Friends,

I wanted to share something from the OD World Summit that took place in 
Budapest last week - http://www.odworldsummit.org.  I was honored to be asked 
to do a "master class" on OST and to be part of an opening plenary to bring an 
OST perspective.

The others speaking were:
* Sandra Janoff on Future Search
* Diana Whitney on Appreciative Inquiry
* Janet Fiero on America Speaks/Twentieth Century Town Hall
* John Nkum  on the Gestalt approach to Organization Development
* Joseph Melnick on Gestalt, the Cape Code model
* Sari van Poelje on Transactional Analysis
* Bo Gyllenpalm on the World Cafe

We were each asked to speak to the question:
What are the three most important ways that our practice (e.g., 
OST/self-organizing) has influenced the field?

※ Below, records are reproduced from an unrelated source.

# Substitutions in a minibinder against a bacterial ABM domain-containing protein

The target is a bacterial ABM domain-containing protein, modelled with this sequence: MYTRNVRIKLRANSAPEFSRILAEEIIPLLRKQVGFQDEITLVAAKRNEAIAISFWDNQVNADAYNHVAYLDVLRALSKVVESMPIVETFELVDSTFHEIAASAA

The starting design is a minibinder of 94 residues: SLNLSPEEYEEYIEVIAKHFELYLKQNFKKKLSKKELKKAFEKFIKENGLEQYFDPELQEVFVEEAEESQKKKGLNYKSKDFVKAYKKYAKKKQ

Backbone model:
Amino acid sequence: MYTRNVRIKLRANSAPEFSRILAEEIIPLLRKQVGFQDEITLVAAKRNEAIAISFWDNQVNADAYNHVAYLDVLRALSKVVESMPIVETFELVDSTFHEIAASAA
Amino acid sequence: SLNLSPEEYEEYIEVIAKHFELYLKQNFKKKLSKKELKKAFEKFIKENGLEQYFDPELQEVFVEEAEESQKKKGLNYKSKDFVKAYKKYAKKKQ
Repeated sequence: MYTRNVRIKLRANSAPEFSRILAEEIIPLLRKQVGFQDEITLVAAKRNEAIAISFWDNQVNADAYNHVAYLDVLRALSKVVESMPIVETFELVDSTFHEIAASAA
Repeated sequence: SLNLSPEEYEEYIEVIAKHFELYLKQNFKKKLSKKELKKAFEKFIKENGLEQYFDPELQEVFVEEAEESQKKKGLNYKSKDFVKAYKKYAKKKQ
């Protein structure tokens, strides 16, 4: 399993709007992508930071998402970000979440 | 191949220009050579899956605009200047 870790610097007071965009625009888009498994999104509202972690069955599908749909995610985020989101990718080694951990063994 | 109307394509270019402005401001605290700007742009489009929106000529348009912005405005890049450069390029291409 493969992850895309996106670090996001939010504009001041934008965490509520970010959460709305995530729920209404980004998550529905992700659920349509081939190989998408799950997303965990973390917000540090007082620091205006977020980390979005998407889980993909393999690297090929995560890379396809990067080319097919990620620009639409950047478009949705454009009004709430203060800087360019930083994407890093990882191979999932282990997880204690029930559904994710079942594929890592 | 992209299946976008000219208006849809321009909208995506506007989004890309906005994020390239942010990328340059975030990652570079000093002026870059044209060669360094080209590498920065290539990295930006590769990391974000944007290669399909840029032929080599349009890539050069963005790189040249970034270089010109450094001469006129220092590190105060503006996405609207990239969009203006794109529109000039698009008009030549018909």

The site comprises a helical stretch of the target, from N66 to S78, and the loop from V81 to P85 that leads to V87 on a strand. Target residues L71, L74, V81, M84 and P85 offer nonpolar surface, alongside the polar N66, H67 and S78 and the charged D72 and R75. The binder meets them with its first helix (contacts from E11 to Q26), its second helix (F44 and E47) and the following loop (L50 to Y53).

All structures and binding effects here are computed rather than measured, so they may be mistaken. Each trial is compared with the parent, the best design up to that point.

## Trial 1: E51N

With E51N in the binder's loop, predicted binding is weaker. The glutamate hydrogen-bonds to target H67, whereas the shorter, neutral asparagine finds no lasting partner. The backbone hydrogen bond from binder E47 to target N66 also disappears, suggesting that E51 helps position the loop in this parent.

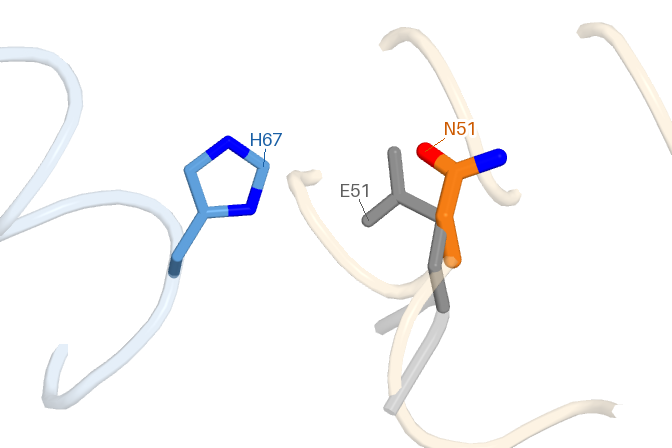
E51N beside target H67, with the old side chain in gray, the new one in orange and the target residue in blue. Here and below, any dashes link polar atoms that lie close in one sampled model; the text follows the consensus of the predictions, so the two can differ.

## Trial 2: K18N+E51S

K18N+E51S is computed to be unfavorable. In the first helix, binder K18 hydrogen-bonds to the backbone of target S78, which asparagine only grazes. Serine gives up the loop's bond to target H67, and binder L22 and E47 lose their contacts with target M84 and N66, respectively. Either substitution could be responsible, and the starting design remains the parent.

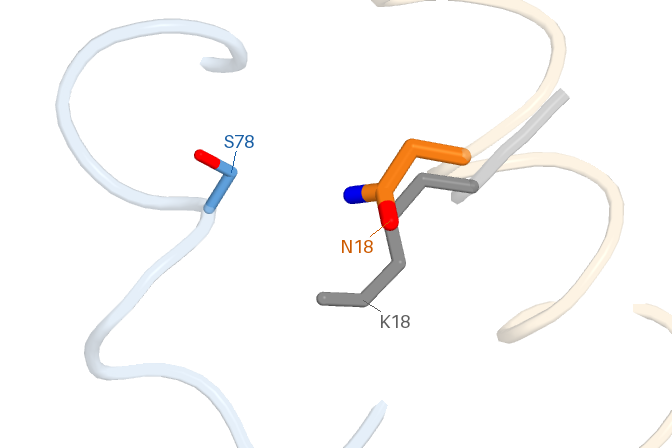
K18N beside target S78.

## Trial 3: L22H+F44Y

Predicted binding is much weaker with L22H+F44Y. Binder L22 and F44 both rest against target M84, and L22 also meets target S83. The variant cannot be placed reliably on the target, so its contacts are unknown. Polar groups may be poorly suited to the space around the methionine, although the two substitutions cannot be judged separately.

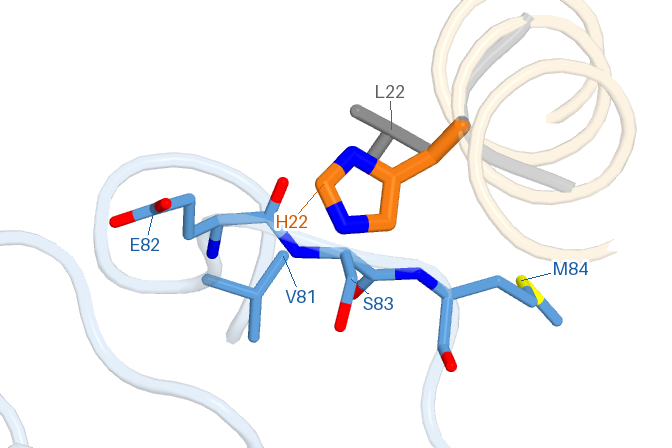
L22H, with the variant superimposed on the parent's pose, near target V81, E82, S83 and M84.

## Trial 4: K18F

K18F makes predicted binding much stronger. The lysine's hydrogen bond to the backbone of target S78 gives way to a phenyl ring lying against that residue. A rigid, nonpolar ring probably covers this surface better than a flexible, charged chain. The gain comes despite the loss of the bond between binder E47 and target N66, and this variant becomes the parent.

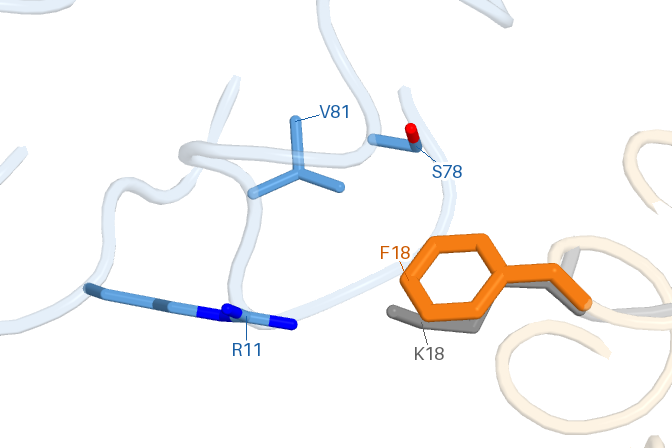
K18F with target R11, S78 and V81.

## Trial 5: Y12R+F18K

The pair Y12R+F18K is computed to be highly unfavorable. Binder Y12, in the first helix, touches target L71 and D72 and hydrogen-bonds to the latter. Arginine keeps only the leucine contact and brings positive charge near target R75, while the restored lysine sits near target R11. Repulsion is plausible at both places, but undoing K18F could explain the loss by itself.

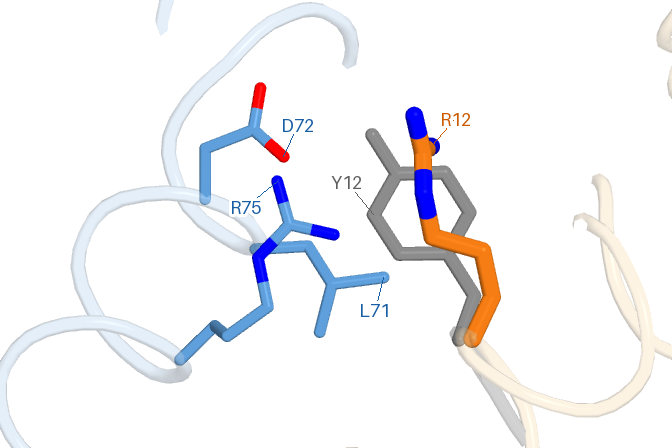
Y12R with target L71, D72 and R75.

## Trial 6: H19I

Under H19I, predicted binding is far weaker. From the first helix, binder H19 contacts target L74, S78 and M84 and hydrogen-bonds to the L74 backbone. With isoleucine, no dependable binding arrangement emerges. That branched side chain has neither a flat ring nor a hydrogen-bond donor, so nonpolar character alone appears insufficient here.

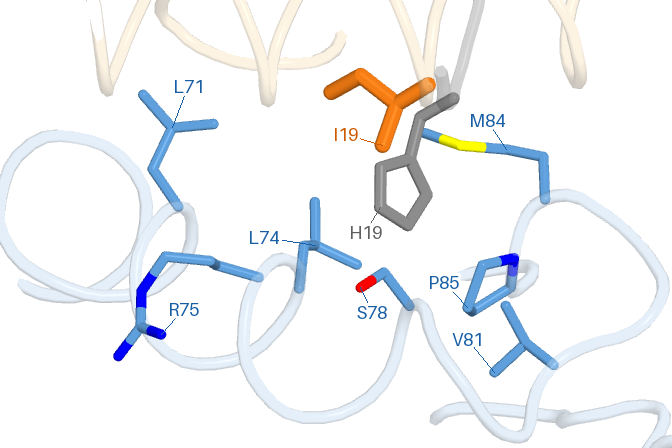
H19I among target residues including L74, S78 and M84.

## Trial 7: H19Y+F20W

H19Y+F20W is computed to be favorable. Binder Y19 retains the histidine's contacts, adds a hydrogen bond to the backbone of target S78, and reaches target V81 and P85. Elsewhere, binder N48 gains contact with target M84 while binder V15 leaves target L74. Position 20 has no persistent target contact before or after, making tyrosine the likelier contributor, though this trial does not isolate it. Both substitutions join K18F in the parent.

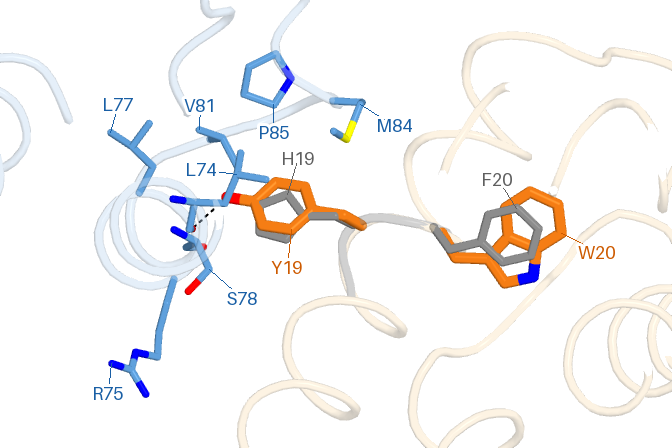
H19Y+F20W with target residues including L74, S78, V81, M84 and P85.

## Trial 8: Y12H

I tried to send my thoughts to the OS list for comment before the event.  For 
some reason, the message wouldn't go through.  So instead, I'll tell you what I 
chose to say about OST:

Open Space Technology made explicit the notion that everything is 
self-organizing.  OST offers a pathway for productively working with the 
dynamics of self-organization.

OST re-defines the role of the facilitator.  No longer the expert in the front 
of the room, but “totally present and completely invisible”.  Rather than a 
facilitator who intervenes, the OST practitioner opens a welcoming space for 
self-organization to emerge.

OST provides a profound invitation to people to work from passion and 
responsibility.  Or, as I usually say it, to take responsibility for what they 
love.  Not just during an OS event, but as a life practice, when we pay 
attention to passion and responsibility, the good of the individual and the 
good of the collective are both served.  This seems a contradiction.  Some have 
told me that they thought this behavior was selfish. Just the opposite is true. 
 It takes people to a deeper place.  When we operate by taking responsibility 
for what we love, we touch the part of us that connects to a deeper stream from 
which we all draw. In practice, when we each bring our full-voiced selves, a 
differentiation occurs from which novel patterns that draw from all facets of a 
system emerge. In the process, individual passion helps us discover our fit as 
a greater whole.

All in all, ODWS was great fun - about 350 people from 30 countries.